是了,地珠的父亲十分宠爱这一个独女。
若是知晓她喜欢的男人是个无法保护她和她手中星石的废物,一定不会轻易将女儿嫁给他。
云清微微挑眉,正打算看热闹时,螭吻忽然被众人推搡着倒地。
她隐约察觉到一丝不对劲,“他的灵力雄厚,对付这几人绰绰有余,为何会任由他们欺负?”
心中满是疑惑,那双湿漉漉的杏眸中也夹杂着一丝不解。
“兄弟们,给我上!”
“既然他死性不改,那咱们就给他点颜色瞧瞧!好让他知道,有些东西就不该是他惦记的!”
外头的争吵声将她的思绪彻底打断,云清亲眼看着螭吻与其他几位族人缠斗扭打在一起,自己的眼皮止不住地狂跳几下。
不知道是不是她的错觉,她总觉得螭吻好几次都往她这边看来,像是一早就知道她待在这边一般。
看到曾经将七情怨珠种入自己身体后让她彻底沦为废物的男人被打得鼻青脸肿,她缓缓地勾了勾唇,心底最深处那股憋闷着的郁气消散大半。

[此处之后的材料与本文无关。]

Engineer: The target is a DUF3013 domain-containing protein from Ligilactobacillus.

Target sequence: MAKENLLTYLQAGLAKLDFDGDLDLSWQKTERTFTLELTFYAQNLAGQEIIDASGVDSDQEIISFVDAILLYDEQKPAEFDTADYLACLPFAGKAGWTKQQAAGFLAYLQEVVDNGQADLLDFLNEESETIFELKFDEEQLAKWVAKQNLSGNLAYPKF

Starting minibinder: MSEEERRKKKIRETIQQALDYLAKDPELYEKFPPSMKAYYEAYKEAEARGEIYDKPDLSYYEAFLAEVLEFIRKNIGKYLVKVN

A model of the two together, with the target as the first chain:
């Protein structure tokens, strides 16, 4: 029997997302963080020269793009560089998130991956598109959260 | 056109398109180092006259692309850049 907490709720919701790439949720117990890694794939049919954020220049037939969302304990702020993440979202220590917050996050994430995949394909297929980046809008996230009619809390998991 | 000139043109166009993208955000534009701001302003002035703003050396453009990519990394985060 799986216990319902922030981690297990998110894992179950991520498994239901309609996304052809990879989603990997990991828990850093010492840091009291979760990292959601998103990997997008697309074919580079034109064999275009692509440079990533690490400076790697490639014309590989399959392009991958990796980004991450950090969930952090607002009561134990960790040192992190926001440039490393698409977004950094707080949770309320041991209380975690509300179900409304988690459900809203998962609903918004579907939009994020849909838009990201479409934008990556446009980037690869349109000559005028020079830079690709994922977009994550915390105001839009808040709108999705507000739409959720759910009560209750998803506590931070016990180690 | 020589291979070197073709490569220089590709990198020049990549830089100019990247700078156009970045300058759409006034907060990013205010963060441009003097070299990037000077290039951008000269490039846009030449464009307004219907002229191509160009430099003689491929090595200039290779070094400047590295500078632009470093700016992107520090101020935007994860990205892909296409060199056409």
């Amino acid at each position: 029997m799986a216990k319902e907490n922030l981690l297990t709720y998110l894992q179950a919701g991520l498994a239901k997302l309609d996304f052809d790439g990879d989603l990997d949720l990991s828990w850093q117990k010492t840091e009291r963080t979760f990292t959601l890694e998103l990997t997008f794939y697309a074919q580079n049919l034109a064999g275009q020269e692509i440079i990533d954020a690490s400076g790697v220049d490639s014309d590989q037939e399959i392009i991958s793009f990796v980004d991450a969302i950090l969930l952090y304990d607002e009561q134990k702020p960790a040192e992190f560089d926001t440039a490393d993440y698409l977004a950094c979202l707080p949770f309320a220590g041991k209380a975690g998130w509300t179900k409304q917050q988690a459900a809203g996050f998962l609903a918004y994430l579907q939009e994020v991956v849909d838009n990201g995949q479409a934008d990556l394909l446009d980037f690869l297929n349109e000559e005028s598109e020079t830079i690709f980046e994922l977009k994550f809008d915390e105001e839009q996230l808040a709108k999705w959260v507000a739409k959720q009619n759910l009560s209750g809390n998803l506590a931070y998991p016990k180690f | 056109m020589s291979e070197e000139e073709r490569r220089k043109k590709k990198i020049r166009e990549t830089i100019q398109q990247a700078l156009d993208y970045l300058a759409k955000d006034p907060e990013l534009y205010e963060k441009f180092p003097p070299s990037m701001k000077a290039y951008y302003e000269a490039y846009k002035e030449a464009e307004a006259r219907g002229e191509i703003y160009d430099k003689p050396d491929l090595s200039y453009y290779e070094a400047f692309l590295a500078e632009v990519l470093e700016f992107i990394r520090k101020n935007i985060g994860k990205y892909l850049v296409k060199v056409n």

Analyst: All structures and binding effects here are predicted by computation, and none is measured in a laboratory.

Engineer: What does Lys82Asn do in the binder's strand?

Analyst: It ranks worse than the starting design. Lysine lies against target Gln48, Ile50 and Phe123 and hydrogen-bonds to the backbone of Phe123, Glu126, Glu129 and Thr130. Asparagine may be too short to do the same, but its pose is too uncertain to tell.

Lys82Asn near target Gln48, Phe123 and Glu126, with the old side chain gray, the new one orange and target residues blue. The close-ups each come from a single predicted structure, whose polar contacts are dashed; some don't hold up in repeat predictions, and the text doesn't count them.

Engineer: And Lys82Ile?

“住手!”她冷脸从半人高的灌木丛中走了出去,将螭吻压在地上打的几人瞬间站起身,看清楚她的脸后手足无措地停了下来。
“地,地珠?你怎么在这里?”
“我,我们——是这小子不识好歹先来招惹我们的!”
“是啊地珠,这人太过卑劣,他接近你只是为了星石,不像我们是真的喜欢你!”
“你不要喜欢他了好不好?”
云清缓缓走到众人跟前,视线扫过躺在地上冷眼看她的男人,蹲下身将人搀扶起来,冷漠甚至有些暗爽的脸上瞬间浮现出一抹暴怒。
“谁准你们欺负我的男人?”
她冷冷地扫了在场几人一眼:“回去自行领罚。”
面对几人还欲争辩的不甘样,她搀着男人一步步往回走。
“看我挨打,你很高兴?”
幽幽的声音从耳畔处钻入耳膜中,炽热潮闷的压抑感扑面而来,化作窒息的牢笼将她彻底困在其中。
云清垂眸盯着脚下的路,“是,我是很高兴。”
“看着高高在上的龙神大人挨打,我真的很兴奋。”
“你没有灵力了,对么?”她忽地抬头,澄澈如明镜般的眸子里闪过一抹压根藏不住的兴奋。
螭吻的喉咙发涩,喉结止不住地频繁滚动两下:
“你是想,杀了我?”
他的眸色微暗:别忘了,寄灵的性命还在我手——”
“我是想杀了你,但不是现在。”云清毫不犹豫地打断他的话,语气中隐隐开始有些不耐烦起来。
“至少在出幻境前不会。”
螭吻沉默地盯着她柔美的侧脸,许久不曾有过一丝涟漪的心脏传来强烈而持续的钝痛感。
为何明明用的是一张脸,她对寄灵万般宠爱,对自己却这般厌烦?
“你还在怨我。”
“怨我给你种下了七情怨珠......”他的声音依旧很冷,只是这回尾音里夹杂着一丝几乎微不可查的破碎感。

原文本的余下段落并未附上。